NAUTILUS: A Large Multimodal Model for Underwater Scene Understanding

TL;DR

Nautilus addresses underwater scene understanding by integrating physics-informed Vision Feature Enhancement (VFE) into established large multimodal bases, enabling eight tasks across image-, region-, and object-level perception. The authors create NautData, a large underwater instruction-following dataset (≈158K images, ≈1.45M QA pairs) to support multi-task tuning and evaluation, and they demonstrate that VFE improves robustness to underwater degradation via depth-aware restoration and backscatter suppression.

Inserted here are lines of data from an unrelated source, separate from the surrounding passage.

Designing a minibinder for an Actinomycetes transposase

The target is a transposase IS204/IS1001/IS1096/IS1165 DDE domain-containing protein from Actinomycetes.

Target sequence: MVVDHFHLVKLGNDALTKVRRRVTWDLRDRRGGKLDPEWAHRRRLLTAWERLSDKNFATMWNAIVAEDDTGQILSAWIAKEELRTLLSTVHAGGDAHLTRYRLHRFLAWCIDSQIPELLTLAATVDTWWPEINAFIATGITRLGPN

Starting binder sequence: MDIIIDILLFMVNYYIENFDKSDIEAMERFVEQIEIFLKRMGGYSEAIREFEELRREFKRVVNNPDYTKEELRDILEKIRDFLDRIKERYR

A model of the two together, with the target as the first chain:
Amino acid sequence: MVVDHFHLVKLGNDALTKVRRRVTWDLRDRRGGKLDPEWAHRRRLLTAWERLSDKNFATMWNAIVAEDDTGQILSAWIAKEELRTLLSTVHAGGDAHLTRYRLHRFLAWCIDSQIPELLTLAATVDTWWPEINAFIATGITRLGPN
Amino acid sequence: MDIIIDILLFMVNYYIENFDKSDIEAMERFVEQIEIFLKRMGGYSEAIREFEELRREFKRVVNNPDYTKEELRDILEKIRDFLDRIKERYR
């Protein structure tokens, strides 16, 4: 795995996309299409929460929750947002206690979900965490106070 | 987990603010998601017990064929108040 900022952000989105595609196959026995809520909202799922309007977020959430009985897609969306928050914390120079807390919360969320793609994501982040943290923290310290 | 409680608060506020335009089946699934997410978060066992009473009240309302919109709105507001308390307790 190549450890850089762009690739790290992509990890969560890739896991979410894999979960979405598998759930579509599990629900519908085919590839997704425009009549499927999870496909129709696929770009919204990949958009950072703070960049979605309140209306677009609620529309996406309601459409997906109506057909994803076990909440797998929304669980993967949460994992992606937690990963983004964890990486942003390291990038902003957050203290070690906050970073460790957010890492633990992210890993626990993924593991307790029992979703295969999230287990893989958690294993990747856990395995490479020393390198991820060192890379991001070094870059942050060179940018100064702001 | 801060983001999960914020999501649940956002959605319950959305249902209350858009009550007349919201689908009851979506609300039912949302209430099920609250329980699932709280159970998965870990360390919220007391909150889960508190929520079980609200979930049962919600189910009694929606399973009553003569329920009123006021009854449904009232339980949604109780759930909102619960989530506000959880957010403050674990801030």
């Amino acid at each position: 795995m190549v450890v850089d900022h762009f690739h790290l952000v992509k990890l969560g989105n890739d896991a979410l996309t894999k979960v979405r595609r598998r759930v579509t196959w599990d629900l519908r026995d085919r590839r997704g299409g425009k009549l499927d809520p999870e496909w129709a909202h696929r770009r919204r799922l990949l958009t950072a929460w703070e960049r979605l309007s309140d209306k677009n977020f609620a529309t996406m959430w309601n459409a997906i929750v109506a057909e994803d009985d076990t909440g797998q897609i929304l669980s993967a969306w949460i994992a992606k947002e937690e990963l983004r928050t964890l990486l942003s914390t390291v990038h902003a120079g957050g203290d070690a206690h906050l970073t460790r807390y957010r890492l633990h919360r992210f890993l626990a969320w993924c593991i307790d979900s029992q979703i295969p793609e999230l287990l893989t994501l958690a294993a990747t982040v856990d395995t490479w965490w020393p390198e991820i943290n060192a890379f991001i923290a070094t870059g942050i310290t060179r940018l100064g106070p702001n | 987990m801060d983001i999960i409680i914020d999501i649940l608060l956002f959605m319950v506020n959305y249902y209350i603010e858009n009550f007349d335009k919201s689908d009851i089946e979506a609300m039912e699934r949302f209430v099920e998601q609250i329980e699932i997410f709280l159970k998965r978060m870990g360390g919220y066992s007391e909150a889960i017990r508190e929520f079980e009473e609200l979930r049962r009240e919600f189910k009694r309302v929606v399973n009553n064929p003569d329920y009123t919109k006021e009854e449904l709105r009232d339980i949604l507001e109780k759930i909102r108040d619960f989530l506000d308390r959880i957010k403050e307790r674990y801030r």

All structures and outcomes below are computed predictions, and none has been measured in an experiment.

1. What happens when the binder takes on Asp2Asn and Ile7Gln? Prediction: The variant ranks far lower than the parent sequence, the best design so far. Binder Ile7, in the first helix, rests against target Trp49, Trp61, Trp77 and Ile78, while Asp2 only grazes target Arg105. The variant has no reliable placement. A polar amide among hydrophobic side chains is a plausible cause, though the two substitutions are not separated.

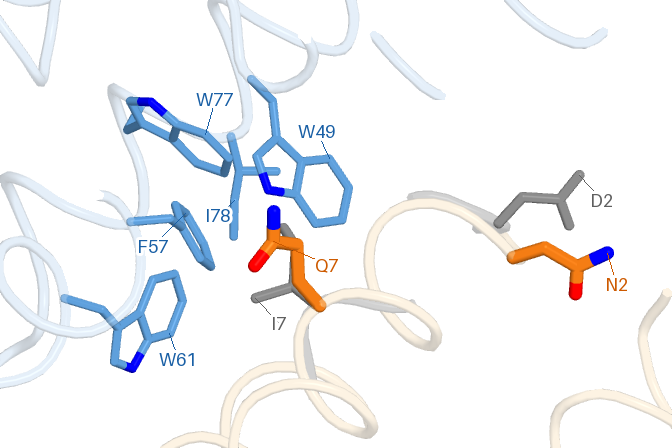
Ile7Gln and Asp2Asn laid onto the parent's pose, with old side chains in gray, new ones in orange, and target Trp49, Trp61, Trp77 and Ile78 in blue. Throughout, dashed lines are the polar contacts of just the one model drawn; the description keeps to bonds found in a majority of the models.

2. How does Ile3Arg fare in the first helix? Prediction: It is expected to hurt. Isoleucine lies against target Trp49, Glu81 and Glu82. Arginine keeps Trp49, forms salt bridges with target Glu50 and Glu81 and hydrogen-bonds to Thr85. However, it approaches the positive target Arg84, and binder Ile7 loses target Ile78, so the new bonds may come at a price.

By fusing original and enhanced vision features into LLM reasoning, Nautilus achieves superior performance across coarse/fine classification, counting, grounding, detection, VQA, and captioning on NautData and MarineInst, including under degraded conditions. This work advances practical underwater exploration by providing a scalable, multi-granular vision-language framework and a substantial benchmark for future domain-specific LMMs.

Abstract

Underwater exploration offers critical insights into our planet and attracts increasing attention for its broader applications in resource exploration, national security, etc. We study the underwater scene understanding methods, which aim to achieve automated underwater exploration. The underwater scene understanding task demands multi-task perceptions from multiple granularities. However, the absence of large-scale underwater multi-task instruction-tuning datasets hinders the progress of this research. To bridge this gap, we construct NautData, a dataset containing 1.45 M image-text pairs supporting eight underwater scene understanding tasks. It enables the development and thorough evaluation of the underwater scene understanding models. Underwater image degradation is a widely recognized challenge that interferes with underwater tasks. To improve the robustness of underwater scene understanding, we introduce physical priors derived from underwater imaging models and propose a plug-and-play vision feature enhancement (VFE) module, which explicitly restores clear underwater information. We integrate this module into renowned baselines LLaVA-1.5 and Qwen2.5-VL and build our underwater LMM, NAUTILUS. Experiments conducted on the NautData and public underwater datasets demonstrate the effectiveness of the VFE module, consistently improving the performance of both baselines on the majority of supported tasks, thus ensuring the superiority of NAUTILUS in the underwater scene understanding area. Data and models are available at https://github.com/H-EmbodVis/NAUTILUS.

Figures (13)

• Figure 1: The underwater environment presents a visually rich and dynamically evolving landscape. Nautilus addresses eight diverse underwater tasks, encompassing coarse-grained classification, fine-grained classification, counting, visual question answering (VQA), detection, grounding, region caption, and image caption, enabling comprehensive understandings across multiple granularities.
• Figure 2: Illustration of the data construction framework. Eight tasks are involved, and the data generation process is tailored to each task. Rule-based generation utilizes predefined templates to generate question-answer pairs. Integration generation integrates question-answer pairs using both templates and outputs from LMMs. Free-form generation enables LMMs to construct questions and answers based on the content they focus on.
• Figure 3: The framework of Nautilus. Inspired by underwater physical priors zhou2023underwaterakkaynak2018revisednathan2024osmosis, we sample dark pixels to quantify the responses of underwater degradation. The vision feature enhancement (VFE) module improves underwater LMMs with depth information as auxiliary information. Outputs of the image encoder and the VFE module are fed into an LLM to facilitate multimodal processing.
• Figure 4: The structure of the vision feature enhancement (VFE) module. The inputs consist of the vision feature, the index of the dark pixel, and the depth feature. It outputs enhanced vision features capturing restored underwater information.
• Figure 5: Qualitative results on underwater scene understanding. Nautilus perceives image-, region-, and object-level information while addressing eight tasks. Our underwater LMM exhibits remarkable multimodal instruction-following performance, serving as a meaningful contribution to this field.